Foreign manufacturers cannot hold an MFDS registration directly; they must register their devices through a licensed South Korean entity acting as the local license holder (often referred to as the local sponsor or importer of record).

An analysis of sponsor concentration shows that the top 10 license holders control 12,585 active registrations, representing 9.2% of the entire active medical device registry.

Note: The counts below reflect active registrations (cancel_yn = N, item_state = 정상) only — the current, in-market portfolio of each sponsor. For a complementary analysis of total historical holdings by licence holder and Class III/IV import concentration by source country, see our Korea MFDS import licence holder concentration analysis.

The data highlights a bifurcated market. In specialized segments like orthopedics and joint reconstruction, multinational giants like Stryker and Zimmer Biomet command thousands of product variations. In dental care, local leaders Osstem and Shinhung maintain a massive footprint. Vision care (lenses) is dominated by Hoya and Essilor.

Top Device Classifications by Registry Count

The registry is highly diversified, but several specific device types account for a substantial volume of active registrations. The top 5 classifications in the registry by registration count are:

1. Sight Corrective Ophthalmic Lenses: 3,829 active registrations
2. Compression Bandages: 3,731 active registrations
3. General Purpose Splints: 2,814 active registrations
4. Endosseous Dental Implant Superstructures: 2,293 active registrations
5. Manually-Operated Bone Surgical Instruments: 2,209 active registrations

Regulatory Strategic Considerations for Foreign OEMs

For foreign original equipment manufacturers (OEMs) targeting the South Korean market, the registry statistics emphasize several strategic requirements:

1. Choosing the Right Sponsor Model: Because the license is tied directly to the importer of record (ENTP_NAME), changing distributors can be regulatory-intensive.

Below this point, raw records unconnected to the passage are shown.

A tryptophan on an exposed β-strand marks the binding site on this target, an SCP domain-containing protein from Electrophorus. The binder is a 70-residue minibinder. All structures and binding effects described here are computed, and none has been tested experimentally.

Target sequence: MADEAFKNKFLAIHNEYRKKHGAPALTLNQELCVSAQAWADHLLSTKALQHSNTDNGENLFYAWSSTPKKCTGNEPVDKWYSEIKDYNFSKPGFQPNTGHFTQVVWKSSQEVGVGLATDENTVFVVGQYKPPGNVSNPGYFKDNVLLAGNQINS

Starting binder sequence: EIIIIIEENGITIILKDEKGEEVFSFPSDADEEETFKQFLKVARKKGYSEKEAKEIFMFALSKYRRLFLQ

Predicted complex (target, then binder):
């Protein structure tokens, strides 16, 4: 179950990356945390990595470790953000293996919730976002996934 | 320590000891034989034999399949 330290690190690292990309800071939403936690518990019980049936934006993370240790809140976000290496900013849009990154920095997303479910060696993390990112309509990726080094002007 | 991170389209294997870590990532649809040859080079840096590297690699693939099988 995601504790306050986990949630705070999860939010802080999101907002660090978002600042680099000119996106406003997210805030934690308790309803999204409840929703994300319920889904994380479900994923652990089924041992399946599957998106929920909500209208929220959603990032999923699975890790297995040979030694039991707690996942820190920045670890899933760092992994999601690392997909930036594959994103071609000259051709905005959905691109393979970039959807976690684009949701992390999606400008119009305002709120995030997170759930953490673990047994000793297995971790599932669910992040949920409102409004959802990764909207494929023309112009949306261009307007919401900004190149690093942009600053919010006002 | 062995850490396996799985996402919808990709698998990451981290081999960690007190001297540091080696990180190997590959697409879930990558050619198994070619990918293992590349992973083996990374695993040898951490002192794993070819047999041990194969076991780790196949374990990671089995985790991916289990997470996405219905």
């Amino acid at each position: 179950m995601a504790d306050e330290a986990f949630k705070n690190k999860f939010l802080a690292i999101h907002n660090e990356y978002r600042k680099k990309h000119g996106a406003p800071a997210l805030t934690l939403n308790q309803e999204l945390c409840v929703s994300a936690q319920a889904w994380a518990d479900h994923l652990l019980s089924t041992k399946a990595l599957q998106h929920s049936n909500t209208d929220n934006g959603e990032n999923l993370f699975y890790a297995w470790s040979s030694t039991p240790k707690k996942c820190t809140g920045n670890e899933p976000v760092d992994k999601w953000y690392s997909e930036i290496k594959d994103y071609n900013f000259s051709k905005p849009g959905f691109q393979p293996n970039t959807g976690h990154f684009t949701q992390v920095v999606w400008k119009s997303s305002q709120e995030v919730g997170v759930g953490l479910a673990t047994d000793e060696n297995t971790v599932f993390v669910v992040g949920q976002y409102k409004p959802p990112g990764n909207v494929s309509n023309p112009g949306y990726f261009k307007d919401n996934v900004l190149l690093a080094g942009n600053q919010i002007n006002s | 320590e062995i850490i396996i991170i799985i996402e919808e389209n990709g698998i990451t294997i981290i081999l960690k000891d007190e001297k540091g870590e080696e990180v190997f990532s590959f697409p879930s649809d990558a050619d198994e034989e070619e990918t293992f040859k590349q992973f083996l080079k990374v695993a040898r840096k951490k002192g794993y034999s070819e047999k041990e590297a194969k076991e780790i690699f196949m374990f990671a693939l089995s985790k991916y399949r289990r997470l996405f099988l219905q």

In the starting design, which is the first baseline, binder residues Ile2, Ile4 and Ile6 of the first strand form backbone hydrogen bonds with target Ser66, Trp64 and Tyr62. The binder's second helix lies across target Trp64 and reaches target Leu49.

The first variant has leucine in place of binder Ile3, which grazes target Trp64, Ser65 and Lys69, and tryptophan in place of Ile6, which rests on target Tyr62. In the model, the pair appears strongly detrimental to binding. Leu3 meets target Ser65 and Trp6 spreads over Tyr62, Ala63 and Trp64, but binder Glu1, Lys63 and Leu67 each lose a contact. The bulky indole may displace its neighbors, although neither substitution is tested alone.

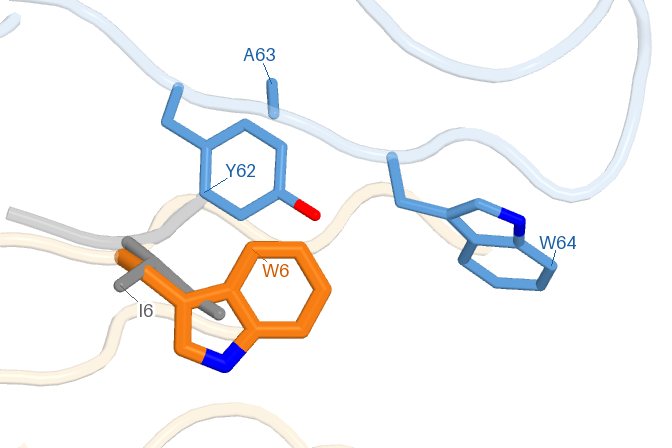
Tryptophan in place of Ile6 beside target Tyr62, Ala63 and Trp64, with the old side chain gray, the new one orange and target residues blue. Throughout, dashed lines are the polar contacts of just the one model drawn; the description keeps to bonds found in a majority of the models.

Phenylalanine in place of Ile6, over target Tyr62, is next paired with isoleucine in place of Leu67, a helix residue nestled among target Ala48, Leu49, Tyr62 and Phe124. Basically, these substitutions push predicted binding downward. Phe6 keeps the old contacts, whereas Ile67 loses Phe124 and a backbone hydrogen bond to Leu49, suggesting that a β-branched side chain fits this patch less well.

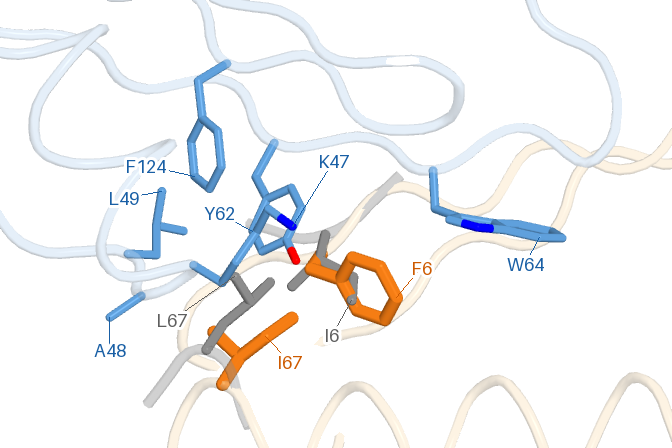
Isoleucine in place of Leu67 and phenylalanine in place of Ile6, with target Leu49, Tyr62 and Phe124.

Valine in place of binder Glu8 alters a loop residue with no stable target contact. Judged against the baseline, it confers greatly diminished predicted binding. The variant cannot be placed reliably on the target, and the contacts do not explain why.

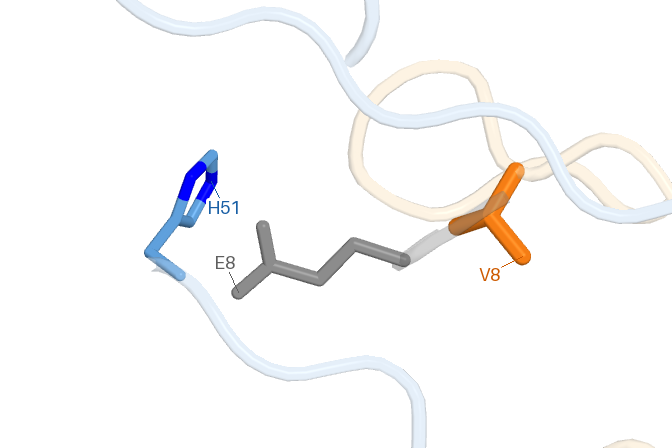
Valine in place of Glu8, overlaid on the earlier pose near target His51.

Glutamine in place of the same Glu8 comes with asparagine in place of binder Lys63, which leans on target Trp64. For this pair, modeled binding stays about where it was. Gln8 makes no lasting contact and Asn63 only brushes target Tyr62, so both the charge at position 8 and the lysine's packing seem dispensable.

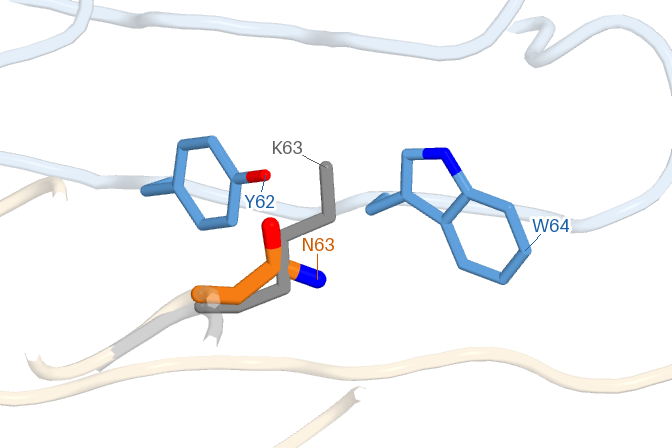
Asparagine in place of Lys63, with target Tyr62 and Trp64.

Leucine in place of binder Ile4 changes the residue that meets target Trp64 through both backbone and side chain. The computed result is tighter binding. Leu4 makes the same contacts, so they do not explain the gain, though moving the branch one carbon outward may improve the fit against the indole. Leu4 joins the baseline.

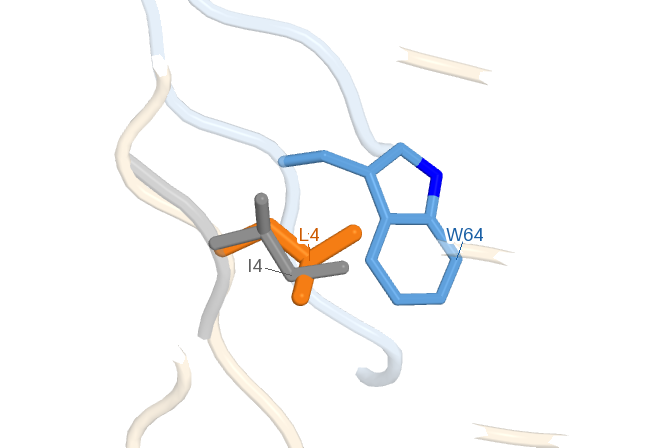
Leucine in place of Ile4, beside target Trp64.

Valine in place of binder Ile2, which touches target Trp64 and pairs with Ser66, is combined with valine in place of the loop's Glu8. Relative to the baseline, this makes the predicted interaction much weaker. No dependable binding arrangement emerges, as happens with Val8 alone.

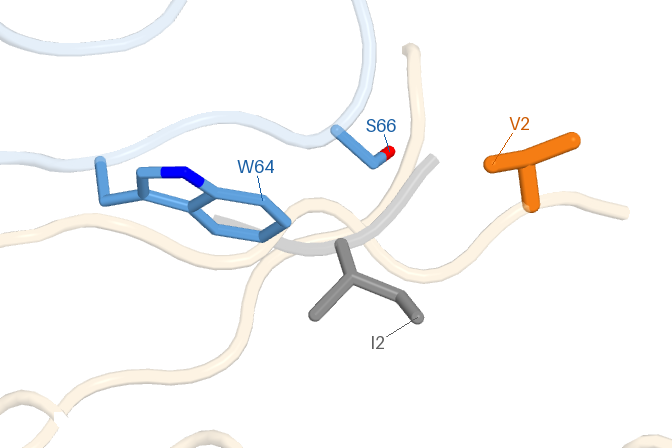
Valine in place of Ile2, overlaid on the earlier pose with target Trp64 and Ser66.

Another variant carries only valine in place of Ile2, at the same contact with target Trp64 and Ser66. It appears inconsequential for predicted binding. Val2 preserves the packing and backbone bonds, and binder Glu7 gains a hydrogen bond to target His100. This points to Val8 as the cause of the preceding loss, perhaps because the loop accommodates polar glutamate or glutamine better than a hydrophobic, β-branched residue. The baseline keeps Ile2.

Many high-volume companies establish local subsidiaries (like Stryker Korea) or use independent third-party regulatory sponsors to retain control of their registration assets.
2. Prepare for KGMP Audits: For Risk Grades 2, 3, and 4, manufacturers must pass a Korea Good Manufacturing Practice (KGMP) quality audit. The audit involves a physical inspection of the foreign manufacturing site by an MFDS-authorized third-party auditor, unless a valid MDSAP certificate can be used to mitigate parts of the evaluation.
3. UDI & IMDIS Portal Integration: Beyond registration, South Korea mandates the tracking of devices throughout their distribution lifecycle. Manufacturers must register Unique Device Identification (UDI) details in the MFDS's Integrated Medical Device Information System (IMDIS). Compliance deadlines are fully active across Class I to IV medical devices.
4. DMPA is in force: South Korea's Digital Medical Products Act (DMPA) entered into force on January 24, 2025 (with additional labeling and health-support-device rules taking effect January 24, 2026). For digital medical devices and SaMD, it adds software-specific clinical, validation, and cybersecurity requirements that depart from the traditional hardware pathway — see our complete DMPA compliance guide.

Disclaimer: This article is based on analysis of the public MFDS registry extract. It is intended for educational purposes and does not constitute formal regulatory counseling for specific product compliance.